TASK DESCRIPTION: Lines from the one with "D11S laid onto" up to and including the one with "## 9. Candidate I26L, L46I, Y53R" are to be copied exactly from the records below, without their pictures.
--------------------------------
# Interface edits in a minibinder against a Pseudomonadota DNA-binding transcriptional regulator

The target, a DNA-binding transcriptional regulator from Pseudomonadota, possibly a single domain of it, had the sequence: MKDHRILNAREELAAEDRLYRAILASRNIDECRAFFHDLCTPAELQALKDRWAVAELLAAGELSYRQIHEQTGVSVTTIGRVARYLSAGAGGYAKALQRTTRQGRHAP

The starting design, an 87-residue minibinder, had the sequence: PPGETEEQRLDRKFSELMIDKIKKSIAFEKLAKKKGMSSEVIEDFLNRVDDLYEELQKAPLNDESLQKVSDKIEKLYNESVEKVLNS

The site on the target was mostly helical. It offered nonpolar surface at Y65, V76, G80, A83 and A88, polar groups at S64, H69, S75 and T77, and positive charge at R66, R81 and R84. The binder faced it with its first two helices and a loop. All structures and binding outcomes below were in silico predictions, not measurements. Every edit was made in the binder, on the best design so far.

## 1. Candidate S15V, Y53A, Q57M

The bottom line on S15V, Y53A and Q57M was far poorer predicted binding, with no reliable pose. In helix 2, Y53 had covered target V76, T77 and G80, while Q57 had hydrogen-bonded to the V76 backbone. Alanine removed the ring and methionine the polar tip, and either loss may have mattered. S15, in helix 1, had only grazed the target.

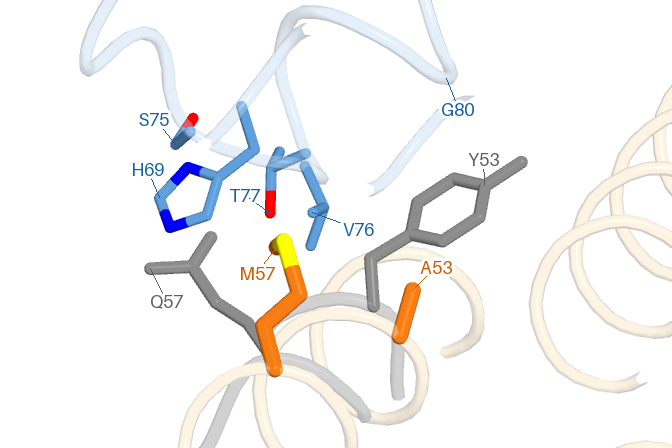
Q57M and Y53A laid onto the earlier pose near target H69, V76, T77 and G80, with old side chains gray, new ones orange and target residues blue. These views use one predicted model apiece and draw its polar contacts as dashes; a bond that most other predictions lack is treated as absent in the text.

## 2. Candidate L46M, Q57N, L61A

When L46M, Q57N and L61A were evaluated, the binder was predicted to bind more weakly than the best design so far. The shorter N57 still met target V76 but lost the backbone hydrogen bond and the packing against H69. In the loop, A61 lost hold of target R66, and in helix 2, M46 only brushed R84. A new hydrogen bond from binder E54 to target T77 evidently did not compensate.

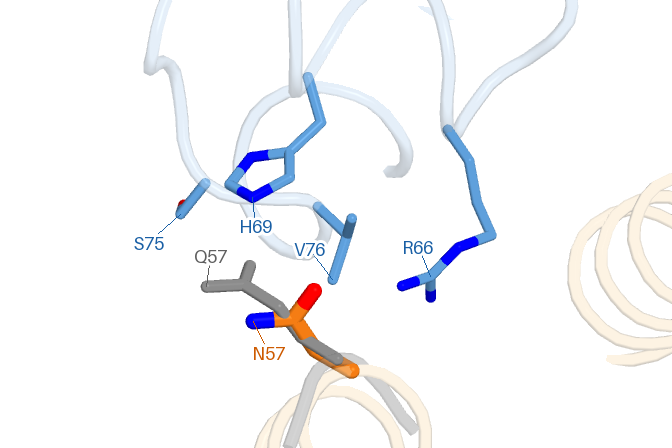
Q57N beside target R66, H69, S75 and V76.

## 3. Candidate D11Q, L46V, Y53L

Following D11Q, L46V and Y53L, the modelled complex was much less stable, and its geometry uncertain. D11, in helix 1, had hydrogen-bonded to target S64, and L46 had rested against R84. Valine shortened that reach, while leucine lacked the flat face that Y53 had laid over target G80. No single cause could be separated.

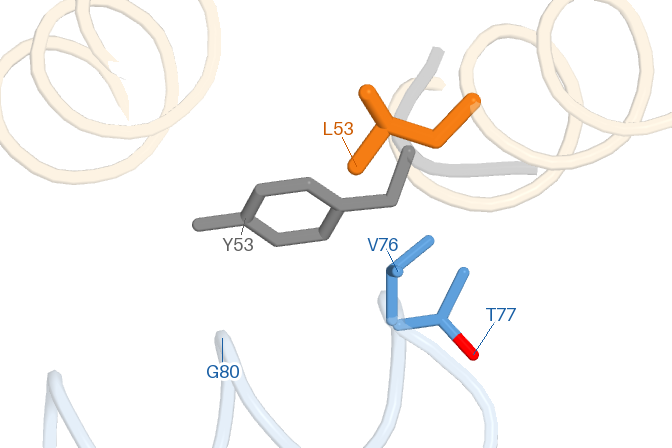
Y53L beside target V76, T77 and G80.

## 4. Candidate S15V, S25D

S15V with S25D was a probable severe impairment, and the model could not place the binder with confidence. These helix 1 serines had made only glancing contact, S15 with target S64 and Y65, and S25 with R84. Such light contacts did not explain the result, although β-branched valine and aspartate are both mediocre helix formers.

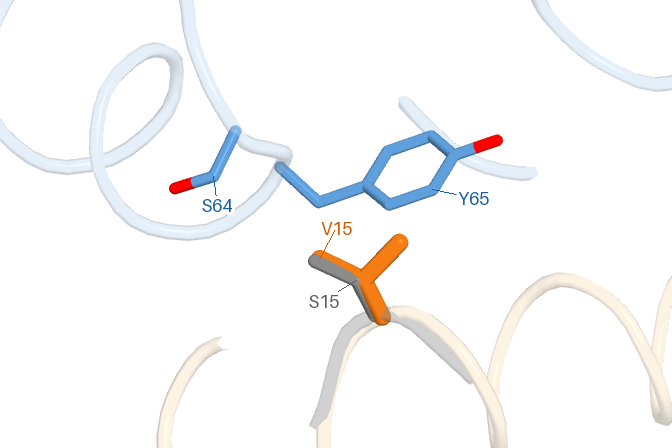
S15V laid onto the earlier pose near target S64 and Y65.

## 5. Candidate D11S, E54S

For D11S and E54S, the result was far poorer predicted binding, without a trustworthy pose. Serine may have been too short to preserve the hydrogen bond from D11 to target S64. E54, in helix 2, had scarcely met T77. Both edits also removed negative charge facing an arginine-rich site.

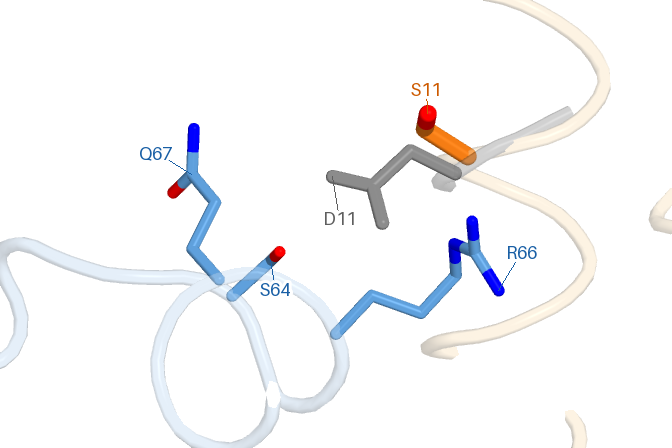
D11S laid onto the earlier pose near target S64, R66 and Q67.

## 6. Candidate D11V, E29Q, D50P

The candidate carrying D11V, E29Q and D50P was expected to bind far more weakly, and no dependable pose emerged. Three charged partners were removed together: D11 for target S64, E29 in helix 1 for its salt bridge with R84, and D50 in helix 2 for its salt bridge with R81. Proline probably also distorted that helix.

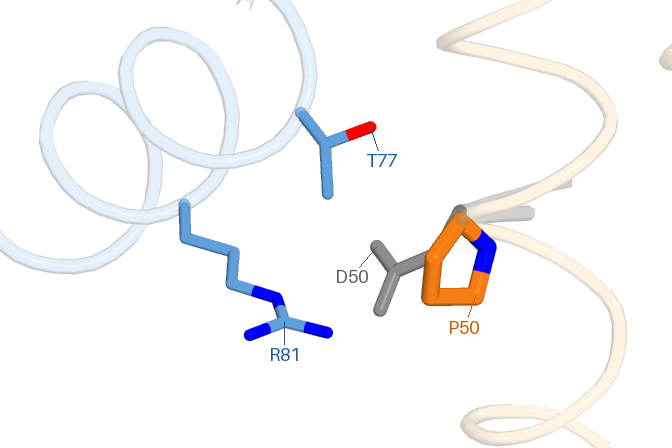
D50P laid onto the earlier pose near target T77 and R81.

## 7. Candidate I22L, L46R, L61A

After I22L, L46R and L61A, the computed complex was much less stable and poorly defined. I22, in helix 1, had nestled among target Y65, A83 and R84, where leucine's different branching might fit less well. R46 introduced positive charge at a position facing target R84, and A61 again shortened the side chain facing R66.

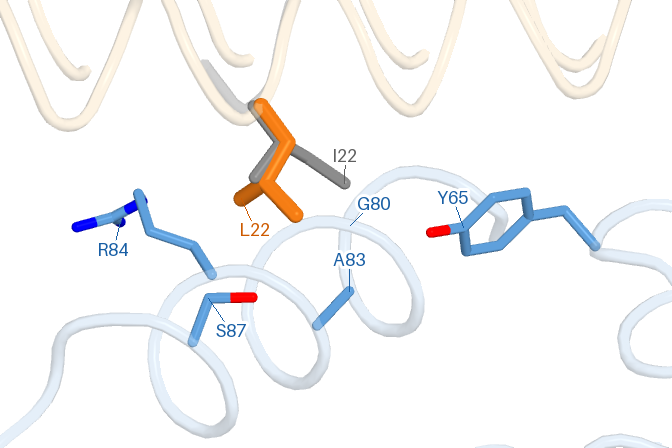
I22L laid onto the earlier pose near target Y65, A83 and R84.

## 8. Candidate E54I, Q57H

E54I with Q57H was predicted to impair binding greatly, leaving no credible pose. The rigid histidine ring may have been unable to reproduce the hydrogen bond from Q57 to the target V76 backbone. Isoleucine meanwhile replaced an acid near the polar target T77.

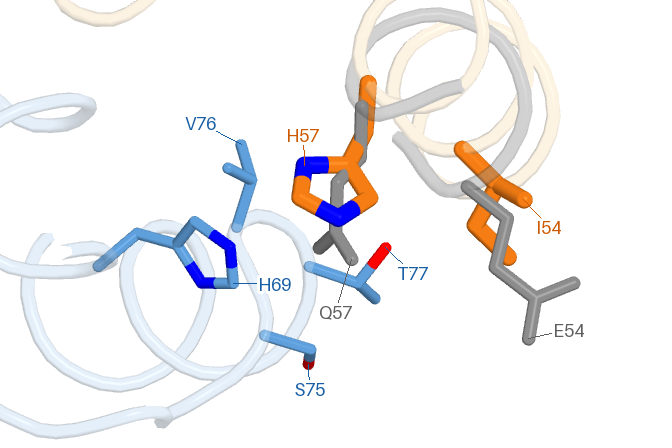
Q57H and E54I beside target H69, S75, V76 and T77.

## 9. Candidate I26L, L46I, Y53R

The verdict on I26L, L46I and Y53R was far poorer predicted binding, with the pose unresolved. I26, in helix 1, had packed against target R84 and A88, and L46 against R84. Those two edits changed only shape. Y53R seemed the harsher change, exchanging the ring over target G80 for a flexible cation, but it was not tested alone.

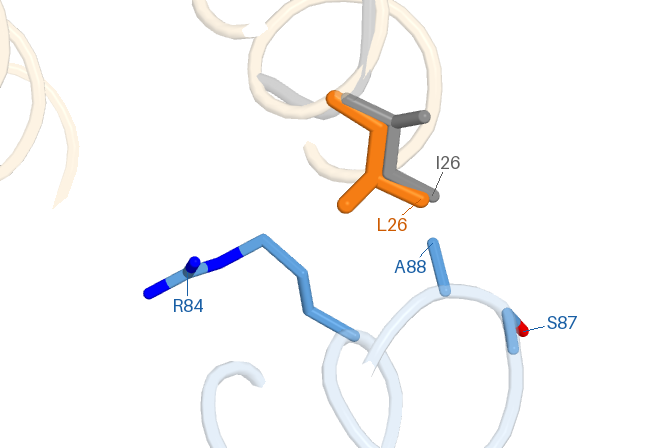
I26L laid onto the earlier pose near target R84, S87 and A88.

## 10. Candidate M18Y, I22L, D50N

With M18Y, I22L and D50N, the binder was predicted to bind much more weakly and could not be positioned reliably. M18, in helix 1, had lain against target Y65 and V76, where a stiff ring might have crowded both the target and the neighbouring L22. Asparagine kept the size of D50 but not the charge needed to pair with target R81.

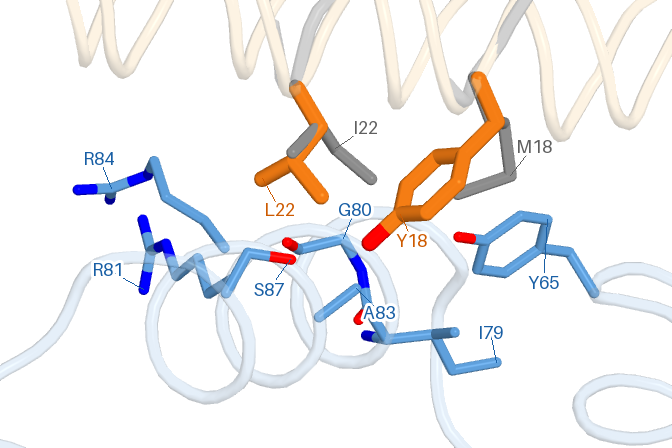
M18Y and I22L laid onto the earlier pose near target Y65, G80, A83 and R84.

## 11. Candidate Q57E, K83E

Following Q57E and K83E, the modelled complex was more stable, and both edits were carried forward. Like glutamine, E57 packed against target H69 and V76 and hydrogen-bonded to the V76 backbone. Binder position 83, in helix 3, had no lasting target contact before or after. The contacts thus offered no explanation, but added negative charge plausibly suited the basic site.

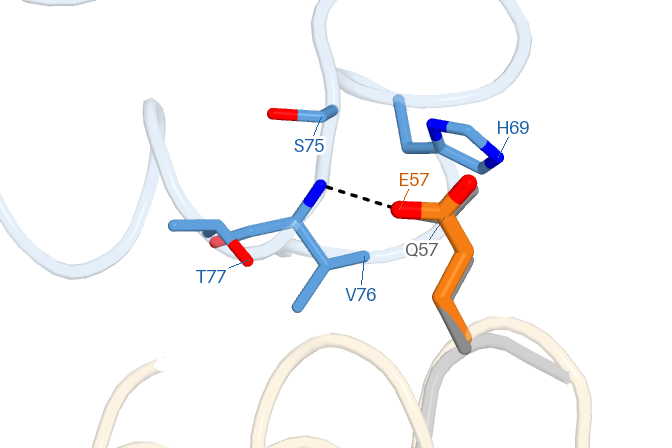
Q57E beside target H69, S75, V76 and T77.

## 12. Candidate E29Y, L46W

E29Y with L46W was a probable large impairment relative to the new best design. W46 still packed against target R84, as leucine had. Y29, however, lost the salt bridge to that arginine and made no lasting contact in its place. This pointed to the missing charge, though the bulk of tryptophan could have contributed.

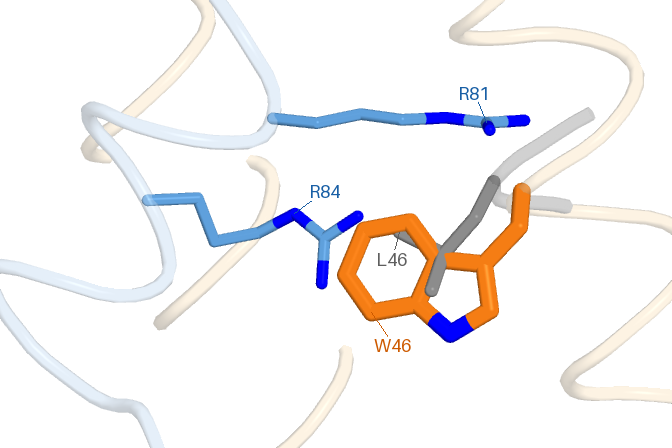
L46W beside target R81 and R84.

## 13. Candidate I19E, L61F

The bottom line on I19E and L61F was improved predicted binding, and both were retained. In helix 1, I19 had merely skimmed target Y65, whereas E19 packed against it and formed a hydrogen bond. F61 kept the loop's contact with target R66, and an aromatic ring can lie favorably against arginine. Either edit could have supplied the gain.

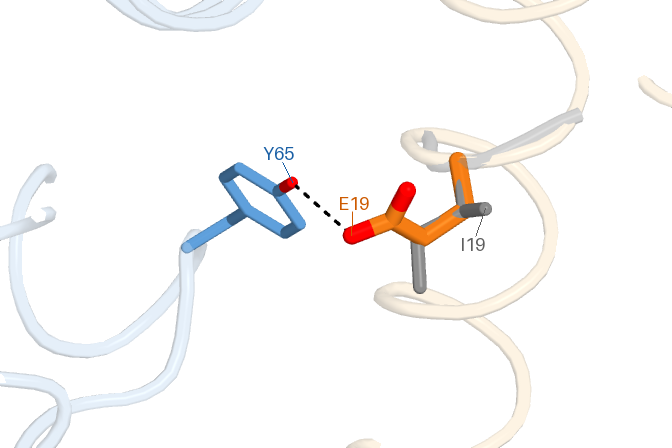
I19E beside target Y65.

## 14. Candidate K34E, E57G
--------------------------------
REPLY:
D11S laid onto the earlier pose near target S64, R66 and Q67.

## 6. Candidate D11V, E29Q, D50P

The candidate carrying D11V, E29Q and D50P was expected to bind far more weakly, and no dependable pose emerged. Three charged partners were removed together: D11 for target S64, E29 in helix 1 for its salt bridge with R84, and D50 in helix 2 for its salt bridge with R81. Proline probably also distorted that helix.

D50P laid onto the earlier pose near target T77 and R81.

## 7. Candidate I22L, L46R, L61A

After I22L, L46R and L61A, the computed complex was much less stable and poorly defined. I22, in helix 1, had nestled among target Y65, A83 and R84, where leucine's different branching might fit less well. R46 introduced positive charge at a position facing target R84, and A61 again shortened the side chain facing R66.

I22L laid onto the earlier pose near target Y65, A83 and R84.

## 8. Candidate E54I, Q57H

E54I with Q57H was predicted to impair binding greatly, leaving no credible pose. The rigid histidine ring may have been unable to reproduce the hydrogen bond from Q57 to the target V76 backbone. Isoleucine meanwhile replaced an acid near the polar target T77.

Q57H and E54I beside target H69, S75, V76 and T77.

## 9. Candidate I26L, L46I, Y53R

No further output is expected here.